* **WHAT IS EXPECTED**
Transcribe the data exactly. Leave nothing out.

--- PROVIDED RECORDS Enclosed Below ---

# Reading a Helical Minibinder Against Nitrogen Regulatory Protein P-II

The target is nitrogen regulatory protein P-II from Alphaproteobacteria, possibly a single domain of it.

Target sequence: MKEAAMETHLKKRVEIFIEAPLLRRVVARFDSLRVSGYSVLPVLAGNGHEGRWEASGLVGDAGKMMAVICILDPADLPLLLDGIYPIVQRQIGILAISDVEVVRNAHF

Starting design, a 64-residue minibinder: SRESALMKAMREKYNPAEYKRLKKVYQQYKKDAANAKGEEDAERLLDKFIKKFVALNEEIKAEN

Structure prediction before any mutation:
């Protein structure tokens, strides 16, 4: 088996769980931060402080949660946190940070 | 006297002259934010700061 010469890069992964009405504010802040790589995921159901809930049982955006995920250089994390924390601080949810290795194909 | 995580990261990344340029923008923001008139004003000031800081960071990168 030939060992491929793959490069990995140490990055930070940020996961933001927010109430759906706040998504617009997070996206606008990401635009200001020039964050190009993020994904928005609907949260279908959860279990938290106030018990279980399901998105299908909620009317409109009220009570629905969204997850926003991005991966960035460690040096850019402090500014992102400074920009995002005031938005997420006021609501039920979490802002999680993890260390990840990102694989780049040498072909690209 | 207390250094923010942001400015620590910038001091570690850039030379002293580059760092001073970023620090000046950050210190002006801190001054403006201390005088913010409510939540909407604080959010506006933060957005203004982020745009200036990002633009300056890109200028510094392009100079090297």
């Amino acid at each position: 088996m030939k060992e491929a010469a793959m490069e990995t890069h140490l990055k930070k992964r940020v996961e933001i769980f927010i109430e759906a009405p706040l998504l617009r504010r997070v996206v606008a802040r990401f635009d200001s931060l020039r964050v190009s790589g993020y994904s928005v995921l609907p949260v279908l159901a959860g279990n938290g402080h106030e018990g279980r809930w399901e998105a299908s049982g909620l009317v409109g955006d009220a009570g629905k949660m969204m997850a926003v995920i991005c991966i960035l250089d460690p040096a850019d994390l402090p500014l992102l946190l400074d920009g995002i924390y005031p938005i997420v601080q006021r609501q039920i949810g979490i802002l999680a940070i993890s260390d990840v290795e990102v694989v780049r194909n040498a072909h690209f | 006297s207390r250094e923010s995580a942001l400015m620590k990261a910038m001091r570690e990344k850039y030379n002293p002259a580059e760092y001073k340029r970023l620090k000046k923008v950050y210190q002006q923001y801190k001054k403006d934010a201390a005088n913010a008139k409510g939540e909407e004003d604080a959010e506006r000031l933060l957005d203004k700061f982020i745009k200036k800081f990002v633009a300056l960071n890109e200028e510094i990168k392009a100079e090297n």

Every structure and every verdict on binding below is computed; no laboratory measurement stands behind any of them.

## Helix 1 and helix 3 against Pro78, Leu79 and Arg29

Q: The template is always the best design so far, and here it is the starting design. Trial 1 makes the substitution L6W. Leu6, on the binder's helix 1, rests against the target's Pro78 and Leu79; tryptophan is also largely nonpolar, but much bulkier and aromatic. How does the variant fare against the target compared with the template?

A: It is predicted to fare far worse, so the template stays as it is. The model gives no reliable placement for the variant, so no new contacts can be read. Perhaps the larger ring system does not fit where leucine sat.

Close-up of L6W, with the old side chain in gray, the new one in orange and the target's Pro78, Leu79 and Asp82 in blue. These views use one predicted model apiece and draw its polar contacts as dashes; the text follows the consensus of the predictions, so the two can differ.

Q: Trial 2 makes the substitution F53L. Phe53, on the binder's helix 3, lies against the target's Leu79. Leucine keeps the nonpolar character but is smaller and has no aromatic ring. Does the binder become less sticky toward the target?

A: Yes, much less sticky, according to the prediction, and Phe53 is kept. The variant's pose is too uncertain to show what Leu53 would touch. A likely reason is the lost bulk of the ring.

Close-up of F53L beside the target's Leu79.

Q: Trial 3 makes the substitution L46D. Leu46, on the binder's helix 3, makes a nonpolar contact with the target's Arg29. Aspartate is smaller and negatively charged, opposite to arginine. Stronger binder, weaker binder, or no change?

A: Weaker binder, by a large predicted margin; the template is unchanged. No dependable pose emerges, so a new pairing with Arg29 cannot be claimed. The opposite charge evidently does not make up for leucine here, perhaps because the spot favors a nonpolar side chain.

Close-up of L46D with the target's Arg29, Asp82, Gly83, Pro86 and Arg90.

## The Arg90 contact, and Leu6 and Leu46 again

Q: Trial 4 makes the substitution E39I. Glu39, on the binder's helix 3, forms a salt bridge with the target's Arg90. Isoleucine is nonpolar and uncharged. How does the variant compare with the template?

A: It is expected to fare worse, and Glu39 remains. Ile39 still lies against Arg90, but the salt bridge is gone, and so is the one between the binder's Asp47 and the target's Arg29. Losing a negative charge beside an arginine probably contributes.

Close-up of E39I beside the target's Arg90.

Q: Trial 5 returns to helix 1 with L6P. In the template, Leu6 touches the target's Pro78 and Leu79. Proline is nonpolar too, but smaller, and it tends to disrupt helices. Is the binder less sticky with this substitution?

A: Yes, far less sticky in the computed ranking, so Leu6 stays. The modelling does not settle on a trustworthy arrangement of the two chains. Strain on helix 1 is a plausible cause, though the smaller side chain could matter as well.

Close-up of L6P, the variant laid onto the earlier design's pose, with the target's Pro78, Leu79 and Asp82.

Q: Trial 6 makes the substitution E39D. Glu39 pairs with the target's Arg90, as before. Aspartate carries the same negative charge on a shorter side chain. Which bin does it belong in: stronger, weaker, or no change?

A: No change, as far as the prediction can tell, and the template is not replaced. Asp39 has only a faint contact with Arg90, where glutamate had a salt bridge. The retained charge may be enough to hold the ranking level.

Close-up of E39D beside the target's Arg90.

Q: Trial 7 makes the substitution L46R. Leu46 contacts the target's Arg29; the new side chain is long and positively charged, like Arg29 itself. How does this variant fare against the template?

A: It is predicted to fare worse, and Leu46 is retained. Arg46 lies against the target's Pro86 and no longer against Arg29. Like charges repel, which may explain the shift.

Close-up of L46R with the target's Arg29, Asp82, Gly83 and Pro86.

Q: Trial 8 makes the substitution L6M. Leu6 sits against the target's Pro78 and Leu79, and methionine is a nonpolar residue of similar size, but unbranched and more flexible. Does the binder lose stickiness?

--- End of Enclosed PROVIDED RECORDS ---

* **TASK RESPONSE**
# Reading a Helical Minibinder Against Nitrogen Regulatory Protein P-II

The target is nitrogen regulatory protein P-II from Alphaproteobacteria, possibly a single domain of it.

Target sequence: MKEAAMETHLKKRVEIFIEAPLLRRVVARFDSLRVSGYSVLPVLAGNGHEGRWEASGLVGDAGKMMAVICILDPADLPLLLDGIYPIVQRQIGILAISDVEVVRNAHF

Starting design, a 64-residue minibinder: SRESALMKAMREKYNPAEYKRLKKVYQQYKKDAANAKGEEDAERLLDKFIKKFVALNEEIKAEN

Structure prediction before any mutation:
């Protein structure tokens, strides 16, 4: 088996769980931060402080949660946190940070 | 006297002259934010700061 010469890069992964009405504010802040790589995921159901809930049982955006995920250089994390924390601080949810290795194909 | 995580990261990344340029923008923001008139004003000031800081960071990168 030939060992491929793959490069990995140490990055930070940020996961933001927010109430759906706040998504617009997070996206606008990401635009200001020039964050190009993020994904928005609907949260279908959860279990938290106030018990279980399901998105299908909620009317409109009220009570629905969204997850926003991005991966960035460690040096850019402090500014992102400074920009995002005031938005997420006021609501039920979490802002999680993890260390990840990102694989780049040498072909690209 | 207390250094923010942001400015620590910038001091570690850039030379002293580059760092001073970023620090000046950050210190002006801190001054403006201390005088913010409510939540909407604080959010506006933060957005203004982020745009200036990002633009300056890109200028510094392009100079090297």
């Amino acid at each position: 088996m030939k060992e491929a010469a793959m490069e990995t890069h140490l990055k930070k992964r940020v996961e933001i769980f927010i109430e759906a009405p706040l998504l617009r504010r997070v996206v606008a802040r990401f635009d200001s931060l020039r964050v190009s790589g993020y994904s928005v995921l609907p949260v279908l159901a959860g279990n938290g402080h106030e018990g279980r809930w399901e998105a299908s049982g909620l009317v409109g955006d009220a009570g629905k949660m969204m997850a926003v995920i991005c991966i960035l250089d460690p040096a850019d994390l402090p500014l992102l946190l400074d920009g995002i924390y005031p938005i997420v601080q006021r609501q039920i949810g979490i802002l999680a940070i993890s260390d990840v290795e990102v694989v780049r194909n040498a072909h690209f | 006297s207390r250094e923010s995580a942001l400015m620590k990261a910038m001091r570690e990344k850039y030379n002293p002259a580059e760092y001073k340029r970023l620090k000046k923008v950050y210190q002006q923001y801190k001054k403006d934010a201390a005088n913010a008139k409510g939540e909407e004003d604080a959010e506006r000031l933060l957005d203004k700061f982020i745009k200036k800081f990002v633009a300056l960071n890109e200028e510094i990168k392009a100079e090297n």

Every structure and every verdict on binding below is computed; no laboratory measurement stands behind any of them.

## Helix 1 and helix 3 against Pro78, Leu79 and Arg29

Q: The template is always the best design so far, and here it is the starting design. Trial 1 makes the substitution L6W. Leu6, on the binder's helix 1, rests against the target's Pro78 and Leu79; tryptophan is also largely nonpolar, but much bulkier and aromatic. How does the variant fare against the target compared with the template?

A: It is predicted to fare far worse, so the template stays as it is. The model gives no reliable placement for the variant, so no new contacts can be read. Perhaps the larger ring system does not fit where leucine sat.

Close-up of L6W, with the old side chain in gray, the new one in orange and the target's Pro78, Leu79 and Asp82 in blue. These views use one predicted model apiece and draw its polar contacts as dashes; the text follows the consensus of the predictions, so the two can differ.

Q: Trial 2 makes the substitution F53L. Phe53, on the binder's helix 3, lies against the target's Leu79. Leucine keeps the nonpolar character but is smaller and has no aromatic ring. Does the binder become less sticky toward the target?

A: Yes, much less sticky, according to the prediction, and Phe53 is kept. The variant's pose is too uncertain to show what Leu53 would touch. A likely reason is the lost bulk of the ring.

Close-up of F53L beside the target's Leu79.

Q: Trial 3 makes the substitution L46D. Leu46, on the binder's helix 3, makes a nonpolar contact with the target's Arg29. Aspartate is smaller and negatively charged, opposite to arginine. Stronger binder, weaker binder, or no change?

A: Weaker binder, by a large predicted margin; the template is unchanged. No dependable pose emerges, so a new pairing with Arg29 cannot be claimed. The opposite charge evidently does not make up for leucine here, perhaps because the spot favors a nonpolar side chain.

Close-up of L46D with the target's Arg29, Asp82, Gly83, Pro86 and Arg90.

## The Arg90 contact, and Leu6 and Leu46 again

Q: Trial 4 makes the substitution E39I. Glu39, on the binder's helix 3, forms a salt bridge with the target's Arg90. Isoleucine is nonpolar and uncharged. How does the variant compare with the template?

A: It is expected to fare worse, and Glu39 remains. Ile39 still lies against Arg90, but the salt bridge is gone, and so is the one between the binder's Asp47 and the target's Arg29. Losing a negative charge beside an arginine probably contributes.

Close-up of E39I beside the target's Arg90.

Q: Trial 5 returns to helix 1 with L6P. In the template, Leu6 touches the target's Pro78 and Leu79. Proline is nonpolar too, but smaller, and it tends to disrupt helices. Is the binder less sticky with this substitution?

A: Yes, far less sticky in the computed ranking, so Leu6 stays. The modelling does not settle on a trustworthy arrangement of the two chains. Strain on helix 1 is a plausible cause, though the smaller side chain could matter as well.

Close-up of L6P, the variant laid onto the earlier design's pose, with the target's Pro78, Leu79 and Asp82.

Q: Trial 6 makes the substitution E39D. Glu39 pairs with the target's Arg90, as before. Aspartate carries the same negative charge on a shorter side chain. Which bin does it belong in: stronger, weaker, or no change?

A: No change, as far as the prediction can tell, and the template is not replaced. Asp39 has only a faint contact with Arg90, where glutamate had a salt bridge. The retained charge may be enough to hold the ranking level.

Close-up of E39D beside the target's Arg90.

Q: Trial 7 makes the substitution L46R. Leu46 contacts the target's Arg29; the new side chain is long and positively charged, like Arg29 itself. How does this variant fare against the template?

A: It is predicted to fare worse, and Leu46 is retained. Arg46 lies against the target's Pro86 and no longer against Arg29. Like charges repel, which may explain the shift.

Close-up of L46R with the target's Arg29, Asp82, Gly83 and Pro86.

Q: Trial 8 makes the substitution L6M. Leu6 sits against the target's Pro78 and Leu79, and methionine is a nonpolar residue of similar size, but unbranched and more flexible. Does the binder lose stickiness?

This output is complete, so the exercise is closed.